▸ **Your instructions**
The first line of the data below and every line after it, through the one with "Predicted starting complex, target", must be transcribed without change.
───── Data provided ─────
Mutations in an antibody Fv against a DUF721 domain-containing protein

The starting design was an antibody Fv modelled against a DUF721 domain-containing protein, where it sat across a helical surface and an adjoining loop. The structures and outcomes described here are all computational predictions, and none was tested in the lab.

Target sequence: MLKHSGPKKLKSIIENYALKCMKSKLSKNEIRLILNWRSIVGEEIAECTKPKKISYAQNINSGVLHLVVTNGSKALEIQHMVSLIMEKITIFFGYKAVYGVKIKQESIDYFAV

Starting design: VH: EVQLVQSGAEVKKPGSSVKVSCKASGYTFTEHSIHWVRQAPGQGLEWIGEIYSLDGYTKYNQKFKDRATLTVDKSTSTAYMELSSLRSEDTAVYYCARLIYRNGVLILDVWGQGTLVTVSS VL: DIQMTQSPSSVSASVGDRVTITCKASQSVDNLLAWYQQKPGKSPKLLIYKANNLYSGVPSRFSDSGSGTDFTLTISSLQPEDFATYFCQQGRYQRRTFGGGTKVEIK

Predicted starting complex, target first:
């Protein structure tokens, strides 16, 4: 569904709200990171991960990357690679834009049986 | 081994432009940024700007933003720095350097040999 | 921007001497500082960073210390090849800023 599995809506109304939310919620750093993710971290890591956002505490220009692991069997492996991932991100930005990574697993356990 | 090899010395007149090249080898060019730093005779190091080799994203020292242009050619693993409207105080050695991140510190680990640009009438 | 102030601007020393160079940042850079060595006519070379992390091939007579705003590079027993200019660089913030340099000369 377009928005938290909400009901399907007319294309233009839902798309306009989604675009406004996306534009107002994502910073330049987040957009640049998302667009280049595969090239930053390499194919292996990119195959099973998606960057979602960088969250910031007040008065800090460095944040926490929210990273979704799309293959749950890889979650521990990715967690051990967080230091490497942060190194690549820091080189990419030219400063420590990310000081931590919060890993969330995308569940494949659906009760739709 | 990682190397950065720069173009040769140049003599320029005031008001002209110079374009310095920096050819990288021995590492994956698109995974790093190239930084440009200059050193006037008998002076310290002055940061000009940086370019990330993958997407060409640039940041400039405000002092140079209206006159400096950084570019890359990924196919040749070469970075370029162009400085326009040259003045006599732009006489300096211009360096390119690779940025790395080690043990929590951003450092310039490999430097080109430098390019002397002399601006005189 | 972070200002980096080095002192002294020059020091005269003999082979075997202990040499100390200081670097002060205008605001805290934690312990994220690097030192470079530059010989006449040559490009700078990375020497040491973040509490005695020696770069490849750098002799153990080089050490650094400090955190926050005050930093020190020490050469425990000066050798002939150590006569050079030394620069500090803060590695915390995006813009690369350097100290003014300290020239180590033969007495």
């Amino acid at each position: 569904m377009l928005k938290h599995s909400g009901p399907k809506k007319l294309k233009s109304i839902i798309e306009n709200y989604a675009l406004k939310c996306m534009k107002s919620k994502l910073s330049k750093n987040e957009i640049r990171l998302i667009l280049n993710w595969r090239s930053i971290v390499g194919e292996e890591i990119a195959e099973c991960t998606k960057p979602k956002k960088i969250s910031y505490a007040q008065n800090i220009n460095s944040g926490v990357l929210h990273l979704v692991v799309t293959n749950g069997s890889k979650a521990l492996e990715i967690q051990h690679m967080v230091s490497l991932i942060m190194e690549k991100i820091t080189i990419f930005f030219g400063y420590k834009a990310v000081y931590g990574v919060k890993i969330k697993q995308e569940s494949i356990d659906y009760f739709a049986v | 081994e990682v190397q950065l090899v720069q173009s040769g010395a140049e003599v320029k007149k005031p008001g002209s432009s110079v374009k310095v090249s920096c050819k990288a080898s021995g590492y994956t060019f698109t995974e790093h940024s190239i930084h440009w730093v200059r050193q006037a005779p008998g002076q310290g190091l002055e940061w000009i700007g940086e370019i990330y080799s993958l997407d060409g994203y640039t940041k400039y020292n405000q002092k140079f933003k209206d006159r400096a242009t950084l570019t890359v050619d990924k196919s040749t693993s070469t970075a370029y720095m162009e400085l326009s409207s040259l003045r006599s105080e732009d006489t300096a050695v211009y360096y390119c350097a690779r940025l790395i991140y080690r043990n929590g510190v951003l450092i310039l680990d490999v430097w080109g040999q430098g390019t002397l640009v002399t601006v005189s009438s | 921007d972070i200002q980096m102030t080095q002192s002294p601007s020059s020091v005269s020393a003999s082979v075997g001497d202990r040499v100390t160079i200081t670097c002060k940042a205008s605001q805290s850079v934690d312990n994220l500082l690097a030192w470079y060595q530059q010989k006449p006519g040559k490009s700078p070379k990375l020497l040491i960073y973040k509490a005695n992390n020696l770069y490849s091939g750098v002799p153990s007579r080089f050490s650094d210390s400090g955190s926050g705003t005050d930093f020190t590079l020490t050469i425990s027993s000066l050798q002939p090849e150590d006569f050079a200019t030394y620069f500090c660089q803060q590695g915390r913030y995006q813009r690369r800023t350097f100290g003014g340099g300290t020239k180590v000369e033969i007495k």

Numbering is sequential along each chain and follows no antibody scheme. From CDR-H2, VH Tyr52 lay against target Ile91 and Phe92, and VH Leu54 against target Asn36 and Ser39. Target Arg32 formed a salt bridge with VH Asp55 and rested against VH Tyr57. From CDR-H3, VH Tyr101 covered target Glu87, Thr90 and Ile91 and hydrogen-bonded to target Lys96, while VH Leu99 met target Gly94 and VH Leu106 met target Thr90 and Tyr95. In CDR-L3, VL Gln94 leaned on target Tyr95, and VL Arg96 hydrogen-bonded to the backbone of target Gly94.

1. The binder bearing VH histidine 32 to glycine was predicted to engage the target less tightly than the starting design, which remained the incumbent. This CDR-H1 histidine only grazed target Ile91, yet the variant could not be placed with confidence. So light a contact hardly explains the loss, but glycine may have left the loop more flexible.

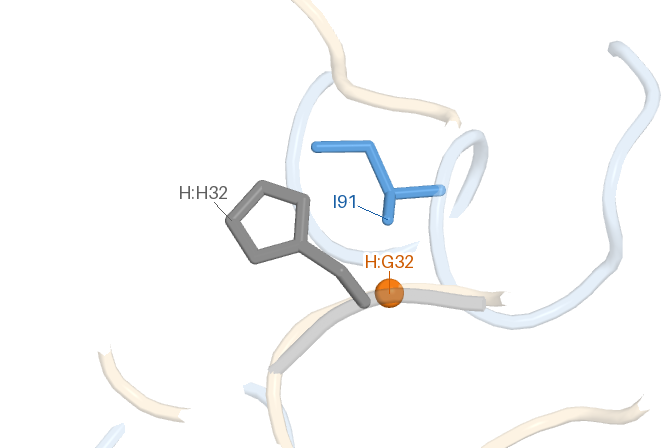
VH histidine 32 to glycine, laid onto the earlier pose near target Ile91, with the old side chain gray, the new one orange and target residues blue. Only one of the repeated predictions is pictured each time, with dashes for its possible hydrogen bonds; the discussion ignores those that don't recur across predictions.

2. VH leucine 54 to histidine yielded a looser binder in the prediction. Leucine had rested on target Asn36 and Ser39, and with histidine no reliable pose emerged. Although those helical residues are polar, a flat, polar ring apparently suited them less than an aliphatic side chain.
─────
▸ **Response to this task**
Mutations in an antibody Fv against a DUF721 domain-containing protein

The starting design was an antibody Fv modelled against a DUF721 domain-containing protein, where it sat across a helical surface and an adjoining loop. The structures and outcomes described here are all computational predictions, and none was tested in the lab.

Target sequence: MLKHSGPKKLKSIIENYALKCMKSKLSKNEIRLILNWRSIVGEEIAECTKPKKISYAQNINSGVLHLVVTNGSKALEIQHMVSLIMEKITIFFGYKAVYGVKIKQESIDYFAV

Starting design: VH: EVQLVQSGAEVKKPGSSVKVSCKASGYTFTEHSIHWVRQAPGQGLEWIGEIYSLDGYTKYNQKFKDRATLTVDKSTSTAYMELSSLRSEDTAVYYCARLIYRNGVLILDVWGQGTLVTVSS VL: DIQMTQSPSSVSASVGDRVTITCKASQSVDNLLAWYQQKPGKSPKLLIYKANNLYSGVPSRFSDSGSGTDFTLTISSLQPEDFATYFCQQGRYQRRTFGGGTKVEIK

Predicted starting complex, target first:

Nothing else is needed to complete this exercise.